**Your instructions:**
Needed from the entries below: every line that holds the word "grazed".

╭─ Input records

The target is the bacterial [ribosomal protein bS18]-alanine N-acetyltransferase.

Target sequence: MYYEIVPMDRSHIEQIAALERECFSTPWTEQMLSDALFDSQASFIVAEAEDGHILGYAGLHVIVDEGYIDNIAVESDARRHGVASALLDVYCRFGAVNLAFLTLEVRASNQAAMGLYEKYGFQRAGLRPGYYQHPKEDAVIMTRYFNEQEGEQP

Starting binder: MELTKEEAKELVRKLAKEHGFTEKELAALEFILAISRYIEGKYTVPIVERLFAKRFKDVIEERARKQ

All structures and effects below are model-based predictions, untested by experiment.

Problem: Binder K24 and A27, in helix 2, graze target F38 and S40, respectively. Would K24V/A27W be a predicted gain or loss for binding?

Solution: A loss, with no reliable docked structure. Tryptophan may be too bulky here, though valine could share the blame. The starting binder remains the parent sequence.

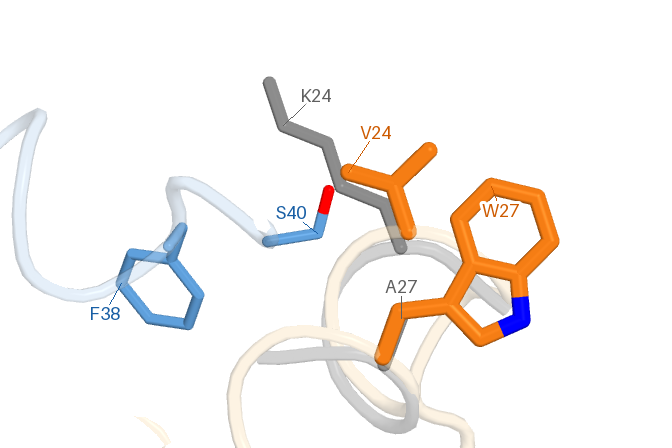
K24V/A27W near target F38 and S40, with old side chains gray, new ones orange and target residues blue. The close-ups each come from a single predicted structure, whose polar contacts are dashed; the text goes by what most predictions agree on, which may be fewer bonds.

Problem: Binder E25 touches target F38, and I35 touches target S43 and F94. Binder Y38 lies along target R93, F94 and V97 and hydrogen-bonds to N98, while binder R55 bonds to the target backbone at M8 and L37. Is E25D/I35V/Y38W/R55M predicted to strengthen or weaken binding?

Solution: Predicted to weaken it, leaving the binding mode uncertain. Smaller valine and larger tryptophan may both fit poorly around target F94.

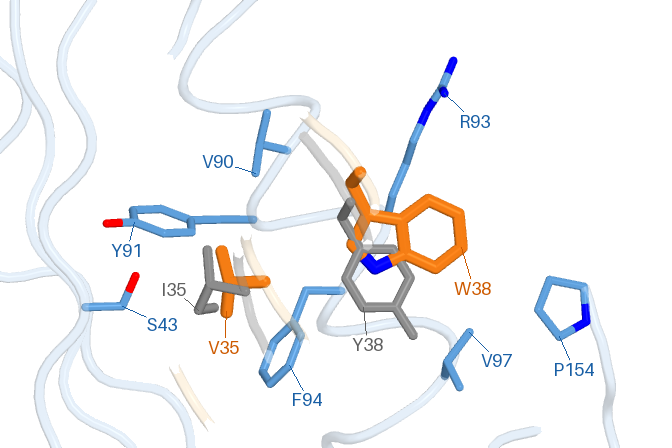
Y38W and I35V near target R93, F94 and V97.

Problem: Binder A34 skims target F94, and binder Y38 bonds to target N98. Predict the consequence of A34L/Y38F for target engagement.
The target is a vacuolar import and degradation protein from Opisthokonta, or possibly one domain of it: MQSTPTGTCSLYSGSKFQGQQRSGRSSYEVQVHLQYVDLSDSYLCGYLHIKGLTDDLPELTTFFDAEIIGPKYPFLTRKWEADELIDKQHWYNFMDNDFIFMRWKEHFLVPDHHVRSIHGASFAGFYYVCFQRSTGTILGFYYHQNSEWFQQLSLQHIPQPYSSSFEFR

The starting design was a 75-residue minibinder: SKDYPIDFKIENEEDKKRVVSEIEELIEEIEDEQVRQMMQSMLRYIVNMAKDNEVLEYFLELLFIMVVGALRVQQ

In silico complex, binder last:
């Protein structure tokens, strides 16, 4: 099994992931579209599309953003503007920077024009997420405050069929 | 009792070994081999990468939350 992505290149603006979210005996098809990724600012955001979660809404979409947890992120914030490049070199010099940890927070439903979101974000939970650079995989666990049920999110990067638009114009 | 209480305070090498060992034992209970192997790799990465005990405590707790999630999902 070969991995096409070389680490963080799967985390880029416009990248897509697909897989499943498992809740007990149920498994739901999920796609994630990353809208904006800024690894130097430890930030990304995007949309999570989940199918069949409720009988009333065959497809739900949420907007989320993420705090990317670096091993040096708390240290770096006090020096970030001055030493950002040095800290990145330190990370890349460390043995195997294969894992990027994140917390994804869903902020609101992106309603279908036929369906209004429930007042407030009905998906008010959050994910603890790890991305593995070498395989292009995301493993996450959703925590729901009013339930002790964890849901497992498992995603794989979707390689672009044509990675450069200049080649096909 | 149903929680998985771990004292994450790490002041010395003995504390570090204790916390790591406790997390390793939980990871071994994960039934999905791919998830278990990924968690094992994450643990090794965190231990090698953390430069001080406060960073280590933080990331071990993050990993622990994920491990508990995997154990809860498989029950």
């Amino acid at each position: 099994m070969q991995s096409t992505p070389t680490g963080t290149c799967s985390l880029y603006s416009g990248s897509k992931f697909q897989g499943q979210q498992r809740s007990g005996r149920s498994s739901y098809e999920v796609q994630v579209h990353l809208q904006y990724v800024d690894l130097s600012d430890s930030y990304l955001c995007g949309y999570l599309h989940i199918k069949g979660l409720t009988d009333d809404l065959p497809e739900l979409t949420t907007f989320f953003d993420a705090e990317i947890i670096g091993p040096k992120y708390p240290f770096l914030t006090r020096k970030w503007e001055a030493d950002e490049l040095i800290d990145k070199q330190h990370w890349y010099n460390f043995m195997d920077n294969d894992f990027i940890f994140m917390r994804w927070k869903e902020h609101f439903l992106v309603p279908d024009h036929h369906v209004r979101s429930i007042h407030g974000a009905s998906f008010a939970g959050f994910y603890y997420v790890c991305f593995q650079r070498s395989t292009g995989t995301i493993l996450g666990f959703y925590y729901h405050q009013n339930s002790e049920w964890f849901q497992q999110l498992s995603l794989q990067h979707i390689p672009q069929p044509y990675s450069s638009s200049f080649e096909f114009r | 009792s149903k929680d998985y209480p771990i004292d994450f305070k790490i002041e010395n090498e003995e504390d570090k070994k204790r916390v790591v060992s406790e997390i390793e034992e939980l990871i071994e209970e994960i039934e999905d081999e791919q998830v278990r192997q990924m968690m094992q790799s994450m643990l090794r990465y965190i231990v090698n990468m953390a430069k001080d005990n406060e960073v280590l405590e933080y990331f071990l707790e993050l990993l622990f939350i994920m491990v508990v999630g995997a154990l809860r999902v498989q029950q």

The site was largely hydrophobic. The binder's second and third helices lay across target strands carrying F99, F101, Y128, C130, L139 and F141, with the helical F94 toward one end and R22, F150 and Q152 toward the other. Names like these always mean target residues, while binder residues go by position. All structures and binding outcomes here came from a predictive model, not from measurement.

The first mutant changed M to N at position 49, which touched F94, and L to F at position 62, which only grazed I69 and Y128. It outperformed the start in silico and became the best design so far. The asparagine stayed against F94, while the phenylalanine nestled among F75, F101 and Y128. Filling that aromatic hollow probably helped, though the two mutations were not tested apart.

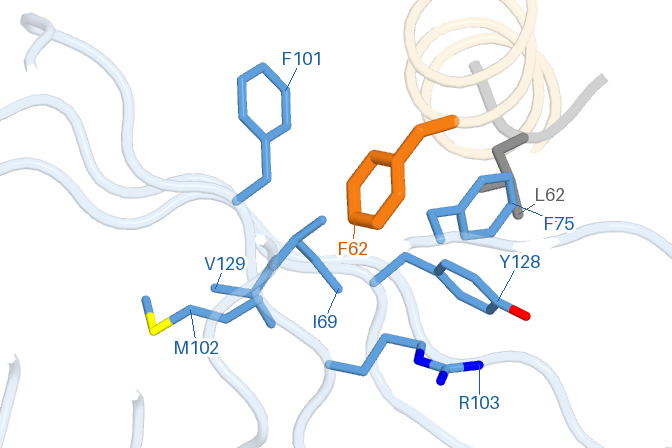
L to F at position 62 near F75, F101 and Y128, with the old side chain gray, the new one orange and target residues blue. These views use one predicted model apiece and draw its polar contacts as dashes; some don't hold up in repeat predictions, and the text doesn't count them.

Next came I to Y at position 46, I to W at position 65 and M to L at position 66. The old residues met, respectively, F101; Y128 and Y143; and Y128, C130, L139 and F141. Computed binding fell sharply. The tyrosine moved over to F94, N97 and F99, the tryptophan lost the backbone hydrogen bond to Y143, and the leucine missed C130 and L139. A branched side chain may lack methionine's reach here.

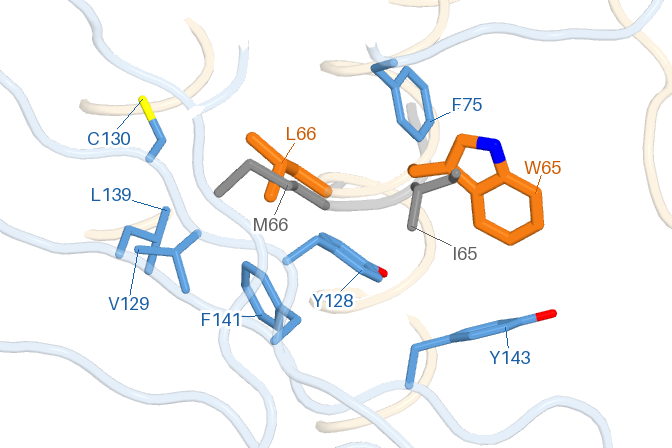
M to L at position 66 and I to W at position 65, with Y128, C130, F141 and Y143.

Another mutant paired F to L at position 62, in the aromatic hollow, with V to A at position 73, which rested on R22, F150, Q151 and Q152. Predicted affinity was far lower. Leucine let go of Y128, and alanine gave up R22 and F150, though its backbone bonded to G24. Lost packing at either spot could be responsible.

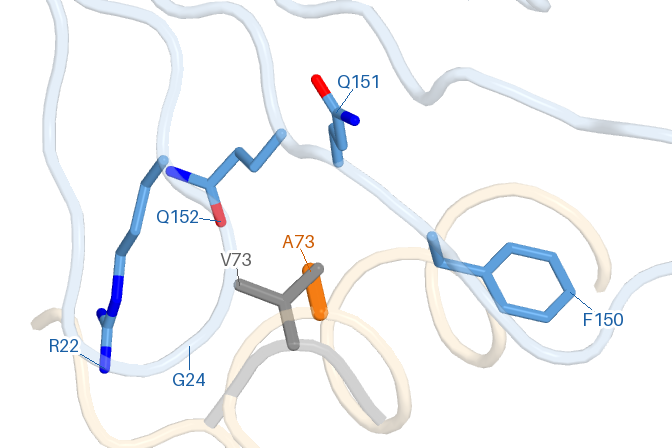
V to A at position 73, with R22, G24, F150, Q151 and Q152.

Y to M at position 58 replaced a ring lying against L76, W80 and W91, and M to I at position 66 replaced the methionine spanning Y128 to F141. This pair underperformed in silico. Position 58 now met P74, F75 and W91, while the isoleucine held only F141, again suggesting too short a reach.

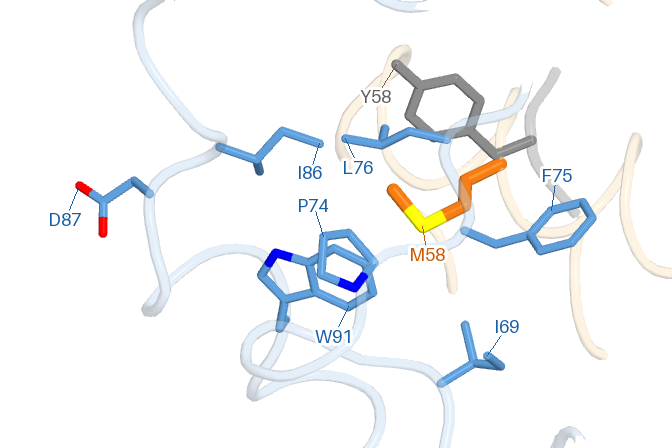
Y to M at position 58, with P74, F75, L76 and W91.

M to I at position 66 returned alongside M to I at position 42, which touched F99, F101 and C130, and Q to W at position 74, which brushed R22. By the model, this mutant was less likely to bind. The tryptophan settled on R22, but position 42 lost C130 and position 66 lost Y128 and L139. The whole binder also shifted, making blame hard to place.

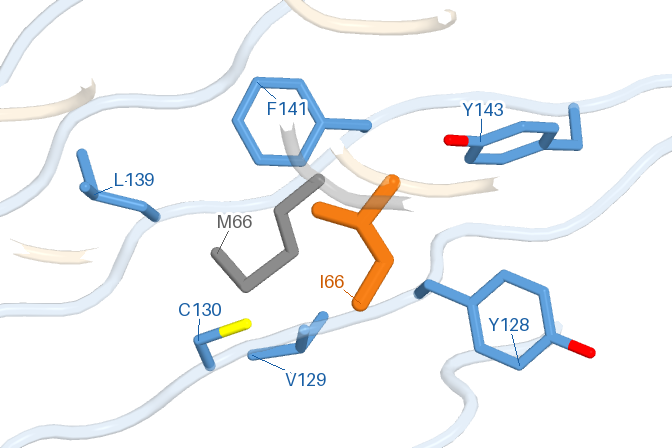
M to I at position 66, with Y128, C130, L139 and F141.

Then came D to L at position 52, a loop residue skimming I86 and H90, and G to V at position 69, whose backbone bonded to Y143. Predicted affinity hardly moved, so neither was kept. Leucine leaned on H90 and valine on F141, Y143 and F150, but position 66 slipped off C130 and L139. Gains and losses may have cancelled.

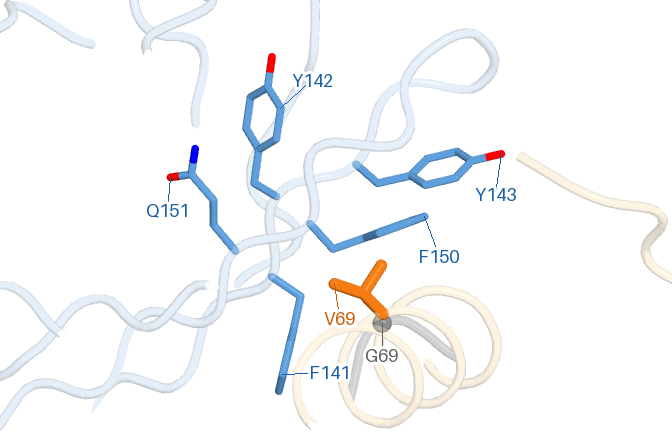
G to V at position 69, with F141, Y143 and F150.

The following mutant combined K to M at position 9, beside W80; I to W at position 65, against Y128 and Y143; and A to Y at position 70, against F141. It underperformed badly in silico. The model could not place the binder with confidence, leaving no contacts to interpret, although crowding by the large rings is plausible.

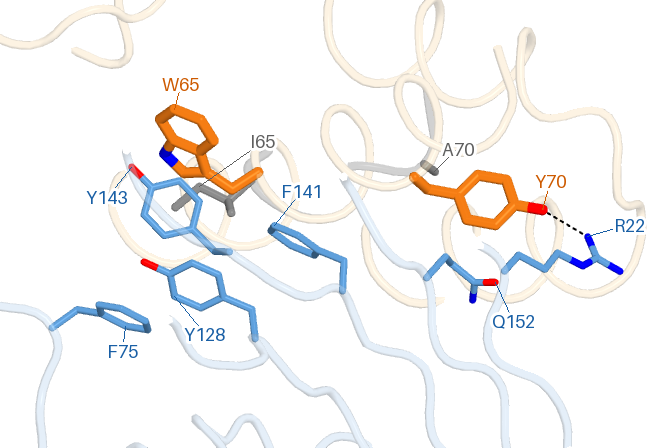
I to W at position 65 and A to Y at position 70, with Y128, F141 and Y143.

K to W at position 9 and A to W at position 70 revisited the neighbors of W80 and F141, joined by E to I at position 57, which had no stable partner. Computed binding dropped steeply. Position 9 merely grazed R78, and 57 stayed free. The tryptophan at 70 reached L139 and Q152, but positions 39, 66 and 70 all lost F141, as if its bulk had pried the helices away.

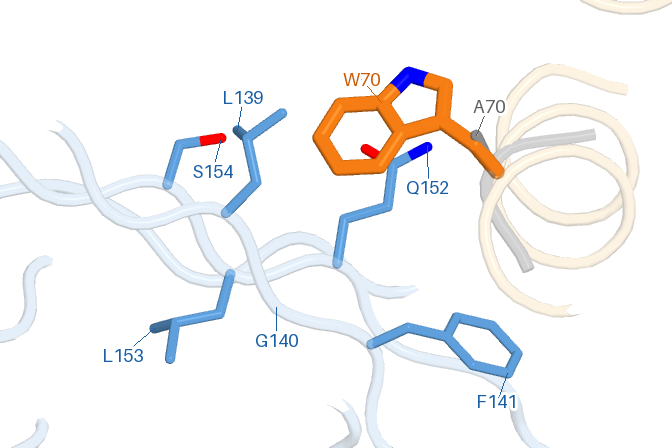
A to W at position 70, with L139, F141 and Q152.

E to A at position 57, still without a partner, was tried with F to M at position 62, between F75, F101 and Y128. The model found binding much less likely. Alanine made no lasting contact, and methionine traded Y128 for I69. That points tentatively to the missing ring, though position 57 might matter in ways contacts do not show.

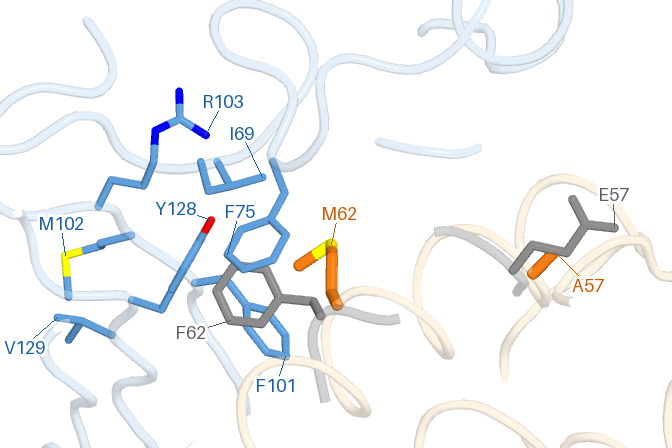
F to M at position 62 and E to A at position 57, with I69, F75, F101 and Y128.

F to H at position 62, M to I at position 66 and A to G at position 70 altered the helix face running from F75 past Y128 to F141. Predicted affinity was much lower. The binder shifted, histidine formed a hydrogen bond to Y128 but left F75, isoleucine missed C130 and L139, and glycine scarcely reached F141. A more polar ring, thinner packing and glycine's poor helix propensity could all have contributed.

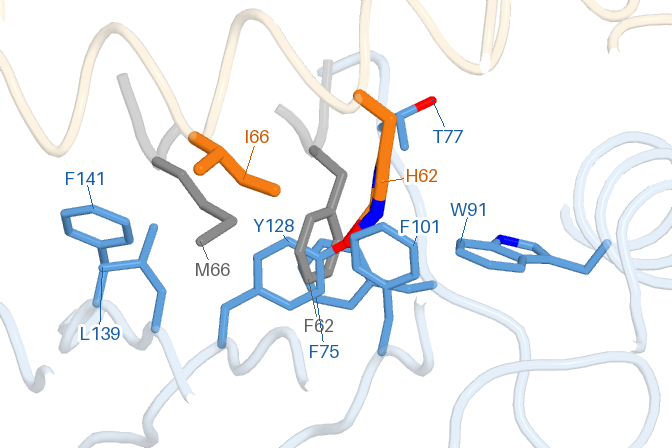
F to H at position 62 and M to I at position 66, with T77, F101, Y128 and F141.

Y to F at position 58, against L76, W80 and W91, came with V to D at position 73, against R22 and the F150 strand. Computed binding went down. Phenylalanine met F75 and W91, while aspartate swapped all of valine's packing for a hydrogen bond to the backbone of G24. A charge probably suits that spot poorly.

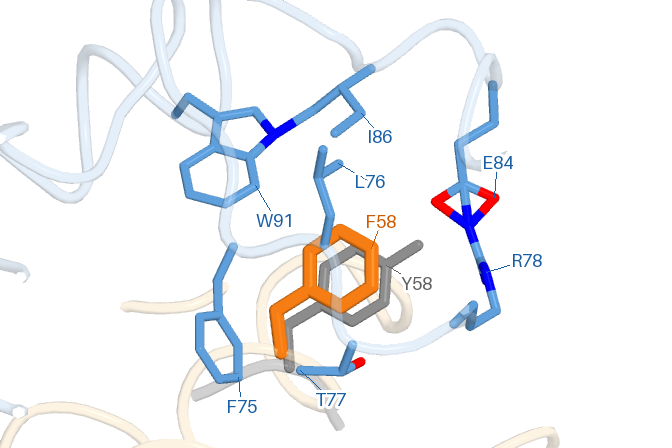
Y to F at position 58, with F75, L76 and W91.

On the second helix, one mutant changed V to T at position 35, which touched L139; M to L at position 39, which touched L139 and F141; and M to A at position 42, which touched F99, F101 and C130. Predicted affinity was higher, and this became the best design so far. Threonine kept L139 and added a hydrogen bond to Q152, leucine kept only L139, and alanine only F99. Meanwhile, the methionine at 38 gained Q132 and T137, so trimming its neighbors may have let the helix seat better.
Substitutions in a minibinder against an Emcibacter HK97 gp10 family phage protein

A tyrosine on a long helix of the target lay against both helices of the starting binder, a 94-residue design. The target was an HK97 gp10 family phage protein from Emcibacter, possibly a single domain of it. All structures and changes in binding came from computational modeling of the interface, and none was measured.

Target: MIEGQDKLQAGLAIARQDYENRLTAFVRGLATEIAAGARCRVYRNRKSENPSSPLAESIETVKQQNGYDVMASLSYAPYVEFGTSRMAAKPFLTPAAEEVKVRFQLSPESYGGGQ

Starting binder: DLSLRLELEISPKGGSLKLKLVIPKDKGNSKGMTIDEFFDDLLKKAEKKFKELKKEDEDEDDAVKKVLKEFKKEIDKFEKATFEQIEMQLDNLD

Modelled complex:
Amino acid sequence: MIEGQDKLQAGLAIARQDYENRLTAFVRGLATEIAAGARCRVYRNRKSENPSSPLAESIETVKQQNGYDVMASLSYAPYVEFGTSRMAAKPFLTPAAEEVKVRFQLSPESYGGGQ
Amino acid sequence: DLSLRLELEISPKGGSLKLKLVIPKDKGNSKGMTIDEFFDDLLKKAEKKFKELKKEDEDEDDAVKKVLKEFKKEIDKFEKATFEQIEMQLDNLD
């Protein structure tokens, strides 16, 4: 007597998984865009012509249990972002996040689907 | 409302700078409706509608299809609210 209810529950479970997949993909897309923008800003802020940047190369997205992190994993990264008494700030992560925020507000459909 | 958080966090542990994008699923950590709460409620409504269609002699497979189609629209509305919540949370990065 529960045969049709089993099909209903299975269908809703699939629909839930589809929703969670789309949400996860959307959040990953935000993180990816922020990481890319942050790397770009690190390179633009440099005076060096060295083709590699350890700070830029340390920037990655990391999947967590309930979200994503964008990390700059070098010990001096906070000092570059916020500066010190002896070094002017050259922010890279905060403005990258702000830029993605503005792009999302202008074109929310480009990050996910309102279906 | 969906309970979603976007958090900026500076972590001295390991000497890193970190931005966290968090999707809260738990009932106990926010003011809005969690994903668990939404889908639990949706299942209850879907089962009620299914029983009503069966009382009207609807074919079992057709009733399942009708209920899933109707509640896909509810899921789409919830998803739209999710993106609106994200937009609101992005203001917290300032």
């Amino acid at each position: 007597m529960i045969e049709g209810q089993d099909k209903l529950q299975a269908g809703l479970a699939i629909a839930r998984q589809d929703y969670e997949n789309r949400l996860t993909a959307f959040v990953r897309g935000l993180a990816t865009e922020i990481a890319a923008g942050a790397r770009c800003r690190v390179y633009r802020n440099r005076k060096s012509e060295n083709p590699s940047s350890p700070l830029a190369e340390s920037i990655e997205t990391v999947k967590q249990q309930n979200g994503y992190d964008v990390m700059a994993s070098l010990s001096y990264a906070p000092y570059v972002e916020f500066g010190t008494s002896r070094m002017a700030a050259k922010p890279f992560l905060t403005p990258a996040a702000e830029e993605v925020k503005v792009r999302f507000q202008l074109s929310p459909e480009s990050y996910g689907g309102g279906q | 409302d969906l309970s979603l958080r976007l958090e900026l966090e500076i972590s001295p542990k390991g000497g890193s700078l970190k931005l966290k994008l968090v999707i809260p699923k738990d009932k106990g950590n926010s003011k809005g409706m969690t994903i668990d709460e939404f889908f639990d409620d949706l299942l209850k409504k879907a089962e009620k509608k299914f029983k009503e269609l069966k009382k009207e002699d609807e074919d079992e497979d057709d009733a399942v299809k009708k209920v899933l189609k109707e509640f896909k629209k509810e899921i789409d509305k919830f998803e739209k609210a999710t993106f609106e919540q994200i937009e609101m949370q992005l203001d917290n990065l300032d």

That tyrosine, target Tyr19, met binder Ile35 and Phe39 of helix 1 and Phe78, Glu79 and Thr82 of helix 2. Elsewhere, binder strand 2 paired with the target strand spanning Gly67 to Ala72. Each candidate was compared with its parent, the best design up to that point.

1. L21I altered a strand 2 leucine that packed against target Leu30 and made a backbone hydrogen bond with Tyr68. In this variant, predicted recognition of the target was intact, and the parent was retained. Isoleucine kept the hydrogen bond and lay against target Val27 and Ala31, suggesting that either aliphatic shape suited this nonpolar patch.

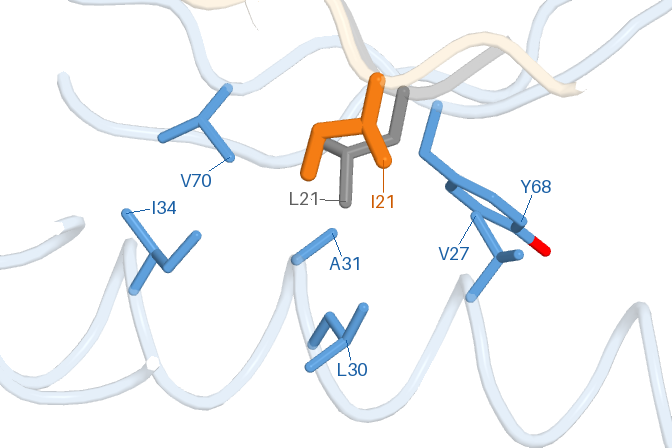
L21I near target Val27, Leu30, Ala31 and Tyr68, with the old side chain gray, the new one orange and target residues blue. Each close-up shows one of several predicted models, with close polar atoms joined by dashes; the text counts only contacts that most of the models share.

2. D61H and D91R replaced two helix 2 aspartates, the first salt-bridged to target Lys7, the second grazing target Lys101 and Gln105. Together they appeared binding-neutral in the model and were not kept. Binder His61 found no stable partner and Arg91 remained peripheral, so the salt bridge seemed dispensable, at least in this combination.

╰─

**Answer space:**
The first mutant changed M to N at position 49, which touched F94, and L to F at position 62, which only grazed I69 and Y128. It outperformed the start in silico and became the best design so far. The asparagine stayed against F94, while the phenylalanine nestled among F75, F101 and Y128. Filling that aromatic hollow probably helped, though the two mutations were not tested apart.
K to W at position 9 and A to W at position 70 revisited the neighbors of W80 and F141, joined by E to I at position 57, which had no stable partner. Computed binding dropped steeply. Position 9 merely grazed R78, and 57 stayed free. The tryptophan at 70 reached L139 and Q152, but positions 39, 66 and 70 all lost F141, as if its bulk had pried the helices away.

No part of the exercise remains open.